When doing so, producers receive an electronic warehouse receipt, which can be used as collateral to obtain financing from a lender. Afex then stores the commodities in its warehouse until such time as the goods are sold and released.

The new blockchain solution, which has been developed by trade finance fintech Trade Finance Market (TFM), is aiming to support this process and reduce the risk of warehouse receipt fraud, by encrypting the receipts and storing them on the blockchain.

Executive director at TFM, Raj Uttamchandani, tells GTR that double or triple financing of warehouse receipts is a significant problem globally.

Speaking about the reasons for this, he says: “Chain of title is difficult to establish as funders cannot share data with each other due to compliance issues. Centralised databases do not exist, are untrusted and can be hacked. A funder therefore has no way of knowing if a warehouse receipt has already been pledged as collateral for a loan.”

By using the blockchain solution, banks and other lenders can check to see if a warehouse receipt has been previously financed, he says.

“No single entity owns the database and the blockchain is beyond the influence of the contract’s participants. Data is protected from competitors and is tamper resistant once on a decentralised blockchain,” Uttamchandani adds.
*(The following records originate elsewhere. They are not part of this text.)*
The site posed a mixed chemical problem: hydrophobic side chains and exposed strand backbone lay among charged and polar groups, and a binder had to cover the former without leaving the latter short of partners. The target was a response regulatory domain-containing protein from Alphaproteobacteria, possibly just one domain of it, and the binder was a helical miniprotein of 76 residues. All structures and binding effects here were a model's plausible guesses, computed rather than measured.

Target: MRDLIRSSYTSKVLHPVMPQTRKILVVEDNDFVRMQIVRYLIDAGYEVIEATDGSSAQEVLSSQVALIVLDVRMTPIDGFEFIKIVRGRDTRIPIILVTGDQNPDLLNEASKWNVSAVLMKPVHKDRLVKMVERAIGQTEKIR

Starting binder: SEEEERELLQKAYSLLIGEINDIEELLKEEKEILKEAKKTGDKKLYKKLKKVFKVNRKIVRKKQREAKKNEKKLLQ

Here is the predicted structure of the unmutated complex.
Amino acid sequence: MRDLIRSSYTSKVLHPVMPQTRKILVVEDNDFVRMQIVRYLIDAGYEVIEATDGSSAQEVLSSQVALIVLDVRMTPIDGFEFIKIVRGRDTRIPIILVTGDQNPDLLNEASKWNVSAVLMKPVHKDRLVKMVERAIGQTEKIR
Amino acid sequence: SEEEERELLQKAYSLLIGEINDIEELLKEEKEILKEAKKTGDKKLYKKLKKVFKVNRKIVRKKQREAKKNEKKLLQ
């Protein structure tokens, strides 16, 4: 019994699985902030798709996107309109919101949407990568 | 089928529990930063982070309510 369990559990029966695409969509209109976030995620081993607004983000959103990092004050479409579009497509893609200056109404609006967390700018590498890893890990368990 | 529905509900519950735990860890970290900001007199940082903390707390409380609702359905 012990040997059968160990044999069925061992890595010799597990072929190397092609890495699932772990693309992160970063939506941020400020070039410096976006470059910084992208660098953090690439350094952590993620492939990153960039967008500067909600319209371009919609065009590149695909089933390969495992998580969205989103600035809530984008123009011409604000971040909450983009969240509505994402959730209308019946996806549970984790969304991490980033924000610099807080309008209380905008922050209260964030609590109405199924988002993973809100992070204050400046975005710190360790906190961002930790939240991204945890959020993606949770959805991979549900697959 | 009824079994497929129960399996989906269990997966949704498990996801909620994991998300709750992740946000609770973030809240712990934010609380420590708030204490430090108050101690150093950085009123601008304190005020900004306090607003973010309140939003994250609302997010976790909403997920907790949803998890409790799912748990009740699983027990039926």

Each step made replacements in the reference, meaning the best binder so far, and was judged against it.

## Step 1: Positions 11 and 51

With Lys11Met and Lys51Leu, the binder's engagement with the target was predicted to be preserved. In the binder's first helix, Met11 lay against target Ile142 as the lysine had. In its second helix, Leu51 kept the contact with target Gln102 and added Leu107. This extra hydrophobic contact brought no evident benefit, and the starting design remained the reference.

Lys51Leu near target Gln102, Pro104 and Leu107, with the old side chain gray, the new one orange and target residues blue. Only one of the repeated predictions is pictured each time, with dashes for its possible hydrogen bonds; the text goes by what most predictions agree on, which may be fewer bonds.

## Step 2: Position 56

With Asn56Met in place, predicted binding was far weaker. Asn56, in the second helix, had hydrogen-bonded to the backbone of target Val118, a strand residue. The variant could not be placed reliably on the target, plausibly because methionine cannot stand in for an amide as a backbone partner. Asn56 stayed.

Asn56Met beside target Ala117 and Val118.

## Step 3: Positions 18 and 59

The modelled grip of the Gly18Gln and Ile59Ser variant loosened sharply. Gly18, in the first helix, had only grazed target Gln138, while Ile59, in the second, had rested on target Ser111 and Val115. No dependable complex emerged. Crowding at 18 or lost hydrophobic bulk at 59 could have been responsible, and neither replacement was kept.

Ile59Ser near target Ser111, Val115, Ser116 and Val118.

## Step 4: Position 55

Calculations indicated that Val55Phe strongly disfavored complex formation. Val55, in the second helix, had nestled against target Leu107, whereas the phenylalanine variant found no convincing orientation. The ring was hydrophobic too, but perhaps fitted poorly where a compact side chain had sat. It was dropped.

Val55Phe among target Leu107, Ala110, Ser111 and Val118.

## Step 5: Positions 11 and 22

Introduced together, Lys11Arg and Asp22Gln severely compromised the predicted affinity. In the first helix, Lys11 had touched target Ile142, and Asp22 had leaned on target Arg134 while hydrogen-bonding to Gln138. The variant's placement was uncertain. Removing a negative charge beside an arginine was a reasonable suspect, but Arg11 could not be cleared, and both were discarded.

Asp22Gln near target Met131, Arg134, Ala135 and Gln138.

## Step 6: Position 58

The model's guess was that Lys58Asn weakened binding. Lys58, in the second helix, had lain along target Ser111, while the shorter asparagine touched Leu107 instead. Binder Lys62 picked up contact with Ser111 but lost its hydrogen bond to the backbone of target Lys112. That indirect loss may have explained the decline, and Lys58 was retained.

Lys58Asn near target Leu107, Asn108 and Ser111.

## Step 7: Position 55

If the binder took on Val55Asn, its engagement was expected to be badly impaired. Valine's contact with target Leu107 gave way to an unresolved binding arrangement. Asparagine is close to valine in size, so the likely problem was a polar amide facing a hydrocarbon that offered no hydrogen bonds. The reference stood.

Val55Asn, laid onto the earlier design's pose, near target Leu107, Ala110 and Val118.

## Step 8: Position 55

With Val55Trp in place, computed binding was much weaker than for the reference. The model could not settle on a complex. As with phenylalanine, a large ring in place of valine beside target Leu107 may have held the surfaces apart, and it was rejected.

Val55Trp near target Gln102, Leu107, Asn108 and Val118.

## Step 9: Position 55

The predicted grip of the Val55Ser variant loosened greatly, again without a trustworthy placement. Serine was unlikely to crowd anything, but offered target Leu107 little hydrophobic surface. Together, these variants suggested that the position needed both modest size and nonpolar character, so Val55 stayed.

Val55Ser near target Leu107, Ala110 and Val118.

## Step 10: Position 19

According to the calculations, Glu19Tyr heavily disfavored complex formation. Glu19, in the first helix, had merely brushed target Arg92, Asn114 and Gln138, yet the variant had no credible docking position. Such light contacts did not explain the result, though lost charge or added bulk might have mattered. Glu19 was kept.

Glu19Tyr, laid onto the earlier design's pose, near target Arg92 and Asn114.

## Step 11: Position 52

By reducing this risk of fraud, farmers should find it easier to get access to loans, says Afex’s CEO, Ayodeji Balogun.

He notes in a statement that the partnership with TFM will “streamline the process of financing… to smallholder farmers and other players in the commodities markets”.

Beyond a technology partnership, TFM also aims to provide selected transaction funding on the Afex platform.

In late 2018, in another initiative seeking to streamline the process of financing smallholder farmers, Afex partnered with Sterling Bank and blockchain-firm Binkabi to launch a blockchain-based commodity finance programme.

As part of that programme, warehouse receipts are converted into tokens, which can be traded on Binkabi’s blockchain platform and used as collateral for financiers to fund it.

Just months before, Binkabi announced that it would pilot what it said was the world’s first commodity exchange on blockchain.